Law is the medium through which political decisions are promulgated and implemented and through which private obligations are established and enforced. It can take the form of explicit statutes, regulations, and contracts or it can arise implicitly from the Common Law tradition of past judicial and regulatory enforcement opinions in law and equity. It can be substantively related to issues at hand or procedurally based in the rules of the legal system. This procedural dimension governs:

  • Standing: Who has the right to litigate.

  • Venue: Which tribunal will decide a matter.

  • Choice of Laws: Which jurisdiction’s law will be used.

  • Motion Practice: What requests to make by what deadlines at various stages in a dispute.

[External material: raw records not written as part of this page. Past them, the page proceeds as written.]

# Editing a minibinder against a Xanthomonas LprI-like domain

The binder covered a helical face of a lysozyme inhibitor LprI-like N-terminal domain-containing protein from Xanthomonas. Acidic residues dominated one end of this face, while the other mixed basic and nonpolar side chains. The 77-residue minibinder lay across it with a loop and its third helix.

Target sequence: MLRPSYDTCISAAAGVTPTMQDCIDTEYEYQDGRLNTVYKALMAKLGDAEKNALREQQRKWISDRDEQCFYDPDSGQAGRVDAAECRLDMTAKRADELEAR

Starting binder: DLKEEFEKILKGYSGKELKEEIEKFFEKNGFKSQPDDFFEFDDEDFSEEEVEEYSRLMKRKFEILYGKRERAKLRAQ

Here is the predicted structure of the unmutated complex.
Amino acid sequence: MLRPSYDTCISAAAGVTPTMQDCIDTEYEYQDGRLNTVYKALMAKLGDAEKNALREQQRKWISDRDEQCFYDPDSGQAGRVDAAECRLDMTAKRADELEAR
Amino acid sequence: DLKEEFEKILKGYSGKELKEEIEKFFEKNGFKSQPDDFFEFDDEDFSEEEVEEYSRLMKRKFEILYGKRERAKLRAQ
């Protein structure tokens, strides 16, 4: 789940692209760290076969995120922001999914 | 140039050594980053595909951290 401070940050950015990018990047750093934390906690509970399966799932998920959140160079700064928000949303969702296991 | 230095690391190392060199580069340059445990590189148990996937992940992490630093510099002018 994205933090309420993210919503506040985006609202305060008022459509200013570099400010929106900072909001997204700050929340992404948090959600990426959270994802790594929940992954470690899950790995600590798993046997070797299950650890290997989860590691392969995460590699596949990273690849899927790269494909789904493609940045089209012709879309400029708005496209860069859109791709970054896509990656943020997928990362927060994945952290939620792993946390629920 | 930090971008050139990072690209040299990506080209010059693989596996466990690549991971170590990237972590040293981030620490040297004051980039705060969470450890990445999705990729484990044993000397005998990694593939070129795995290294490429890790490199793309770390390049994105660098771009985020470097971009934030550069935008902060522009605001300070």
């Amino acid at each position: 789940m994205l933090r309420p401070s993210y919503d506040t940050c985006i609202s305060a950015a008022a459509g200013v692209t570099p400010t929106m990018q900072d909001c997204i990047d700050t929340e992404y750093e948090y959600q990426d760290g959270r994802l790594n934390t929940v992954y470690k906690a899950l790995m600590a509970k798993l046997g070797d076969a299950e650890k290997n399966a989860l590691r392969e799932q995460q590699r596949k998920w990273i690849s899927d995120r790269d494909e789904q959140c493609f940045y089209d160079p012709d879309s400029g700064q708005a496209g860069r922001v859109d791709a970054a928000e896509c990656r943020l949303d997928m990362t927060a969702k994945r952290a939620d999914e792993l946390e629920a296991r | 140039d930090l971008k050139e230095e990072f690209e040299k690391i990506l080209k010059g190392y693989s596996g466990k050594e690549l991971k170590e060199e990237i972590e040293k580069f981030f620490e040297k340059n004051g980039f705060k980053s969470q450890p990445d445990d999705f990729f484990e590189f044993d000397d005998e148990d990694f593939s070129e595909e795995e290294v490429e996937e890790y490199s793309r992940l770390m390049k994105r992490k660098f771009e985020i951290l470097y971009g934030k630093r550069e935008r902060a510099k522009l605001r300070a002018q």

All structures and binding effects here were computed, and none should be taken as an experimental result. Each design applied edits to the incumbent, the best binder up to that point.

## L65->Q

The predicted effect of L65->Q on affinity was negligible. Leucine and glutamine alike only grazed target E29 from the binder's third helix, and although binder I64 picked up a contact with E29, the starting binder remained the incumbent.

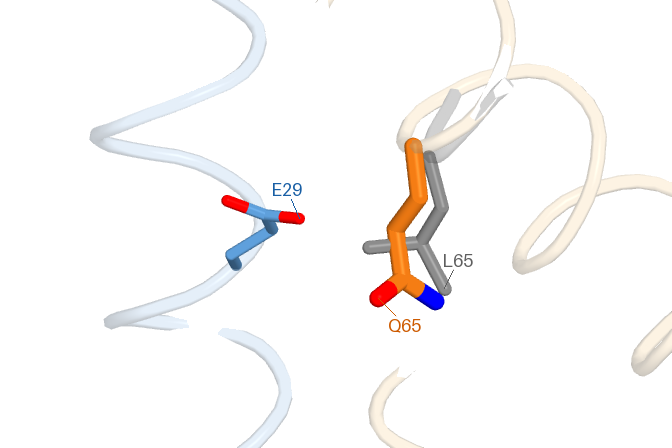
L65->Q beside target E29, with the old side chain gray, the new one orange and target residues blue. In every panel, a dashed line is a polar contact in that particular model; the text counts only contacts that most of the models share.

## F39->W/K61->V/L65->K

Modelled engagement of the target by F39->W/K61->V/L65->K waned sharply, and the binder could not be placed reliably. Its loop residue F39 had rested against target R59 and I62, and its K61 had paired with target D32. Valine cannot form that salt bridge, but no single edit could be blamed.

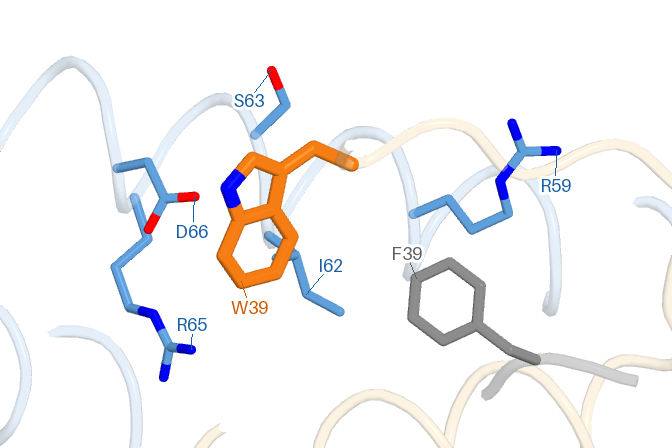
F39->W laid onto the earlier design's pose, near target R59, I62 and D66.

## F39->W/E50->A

  • Rules of Evidence: What proof can be offered.

  • Published Tribunal Specific Practice Rules: How parties must conduct themselves.

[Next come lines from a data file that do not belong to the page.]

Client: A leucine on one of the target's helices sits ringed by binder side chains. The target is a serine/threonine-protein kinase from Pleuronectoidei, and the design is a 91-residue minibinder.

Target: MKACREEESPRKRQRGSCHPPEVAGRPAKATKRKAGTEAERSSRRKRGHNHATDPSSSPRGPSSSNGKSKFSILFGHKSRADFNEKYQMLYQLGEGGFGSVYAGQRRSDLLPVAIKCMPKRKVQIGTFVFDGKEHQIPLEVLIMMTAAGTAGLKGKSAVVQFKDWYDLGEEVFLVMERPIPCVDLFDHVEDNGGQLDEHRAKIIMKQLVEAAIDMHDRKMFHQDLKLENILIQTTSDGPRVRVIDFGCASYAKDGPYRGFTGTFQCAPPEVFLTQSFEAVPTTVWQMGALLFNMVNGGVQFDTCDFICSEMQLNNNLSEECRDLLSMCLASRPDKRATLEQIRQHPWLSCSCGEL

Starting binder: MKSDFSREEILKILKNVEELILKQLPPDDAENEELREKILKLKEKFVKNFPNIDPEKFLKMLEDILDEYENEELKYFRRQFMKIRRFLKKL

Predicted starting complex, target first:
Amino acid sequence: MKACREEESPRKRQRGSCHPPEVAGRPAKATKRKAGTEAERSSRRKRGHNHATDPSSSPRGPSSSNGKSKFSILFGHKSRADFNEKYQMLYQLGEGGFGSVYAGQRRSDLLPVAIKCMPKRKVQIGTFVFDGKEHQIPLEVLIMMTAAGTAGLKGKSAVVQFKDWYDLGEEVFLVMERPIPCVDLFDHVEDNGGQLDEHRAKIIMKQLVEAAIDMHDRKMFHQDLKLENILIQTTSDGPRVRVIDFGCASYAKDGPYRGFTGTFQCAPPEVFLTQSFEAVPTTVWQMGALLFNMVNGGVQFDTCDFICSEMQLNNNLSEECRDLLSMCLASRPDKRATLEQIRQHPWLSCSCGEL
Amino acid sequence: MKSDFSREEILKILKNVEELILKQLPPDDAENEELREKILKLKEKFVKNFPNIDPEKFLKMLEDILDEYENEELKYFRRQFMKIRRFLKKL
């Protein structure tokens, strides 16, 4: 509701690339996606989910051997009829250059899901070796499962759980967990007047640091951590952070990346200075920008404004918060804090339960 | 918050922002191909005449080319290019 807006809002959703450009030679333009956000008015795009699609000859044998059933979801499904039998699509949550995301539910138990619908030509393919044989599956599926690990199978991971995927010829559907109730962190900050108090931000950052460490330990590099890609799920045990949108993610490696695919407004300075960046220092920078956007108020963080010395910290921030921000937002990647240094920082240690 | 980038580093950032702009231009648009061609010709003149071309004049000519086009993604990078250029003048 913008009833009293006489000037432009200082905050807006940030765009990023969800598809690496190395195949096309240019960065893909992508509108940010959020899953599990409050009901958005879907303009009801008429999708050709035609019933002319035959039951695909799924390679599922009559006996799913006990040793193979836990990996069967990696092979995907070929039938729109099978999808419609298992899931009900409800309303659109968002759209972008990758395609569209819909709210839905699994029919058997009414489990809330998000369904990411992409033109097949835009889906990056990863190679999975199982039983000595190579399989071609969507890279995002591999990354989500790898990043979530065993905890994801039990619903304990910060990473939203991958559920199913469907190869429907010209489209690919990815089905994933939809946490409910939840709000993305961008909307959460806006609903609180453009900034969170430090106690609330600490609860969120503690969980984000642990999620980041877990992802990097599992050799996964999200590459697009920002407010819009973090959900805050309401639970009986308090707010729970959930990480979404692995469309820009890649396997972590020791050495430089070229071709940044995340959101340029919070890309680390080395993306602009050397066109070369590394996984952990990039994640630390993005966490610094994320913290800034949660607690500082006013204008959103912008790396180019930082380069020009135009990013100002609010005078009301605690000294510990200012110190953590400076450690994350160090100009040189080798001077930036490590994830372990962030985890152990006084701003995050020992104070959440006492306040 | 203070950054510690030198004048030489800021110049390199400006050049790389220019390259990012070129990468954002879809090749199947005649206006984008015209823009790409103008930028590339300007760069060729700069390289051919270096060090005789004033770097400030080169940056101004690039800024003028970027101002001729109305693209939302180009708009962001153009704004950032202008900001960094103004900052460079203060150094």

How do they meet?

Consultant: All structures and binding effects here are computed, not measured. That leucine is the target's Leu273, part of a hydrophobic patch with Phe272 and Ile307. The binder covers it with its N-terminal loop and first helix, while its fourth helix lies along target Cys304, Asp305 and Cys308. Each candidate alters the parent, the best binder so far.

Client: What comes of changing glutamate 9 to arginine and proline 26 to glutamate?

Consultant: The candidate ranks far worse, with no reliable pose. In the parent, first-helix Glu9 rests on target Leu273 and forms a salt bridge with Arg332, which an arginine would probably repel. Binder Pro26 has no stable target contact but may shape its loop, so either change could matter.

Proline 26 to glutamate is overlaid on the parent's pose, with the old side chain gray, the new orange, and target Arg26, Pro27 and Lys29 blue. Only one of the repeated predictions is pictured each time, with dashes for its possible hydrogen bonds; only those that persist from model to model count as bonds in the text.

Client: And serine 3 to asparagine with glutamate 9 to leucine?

  • Unpublished Tribunal Specific Practice Norms: Informal rules and patterns of behavior.

Cases often encompass several areas of substantive law raising numerous procedural issues. We speak of tribunal rather than court and adjudicator rather than judge, as many matters are resolved through administrative proceedings under executive branch agencies and commissions, negotiation and settlement, and Alternative Dispute Resolution (ADR) mechanisms like mediation & arbitration outside of the court system.

Formal litigation need not resolve all of the issues “at bar” in a given case if its outcome can be determined without addressing them. If multiple judges hear a case, each is free to issue his or her own opinion—either concurring with the majority on its result under a different interpretation of law, or dissenting to argue against the majority position in the hope that it might be judicially or legislatively overturned. This can occur on an issue-by-issue basis, thus reducing or increasing the precedential value of the majority decision on each point. Portions of opinions going beyond purely legal arguments to stake out Public Policy positions or to suggest how cases ought to be argued before and decided by future courts are called dicta.

While published laws, rules, and options are in-principle intended to offer guidance to ordinary lay people, their use of language assumes readers are familiar with the legal interpretations of terms of art and with legal principles expressed by allusion to famous cases. Thus, the correct interpretation of legal language depends on mastery of its historical context, coupled with the skill set to track down unfamiliar references and to read between the lines (This last facet comes into play in recognizing those hopefully rare instances influenced by extra-legal considerations in which a judicial or regulatory opinion does not reflect the actual decision-making process through which it was reached).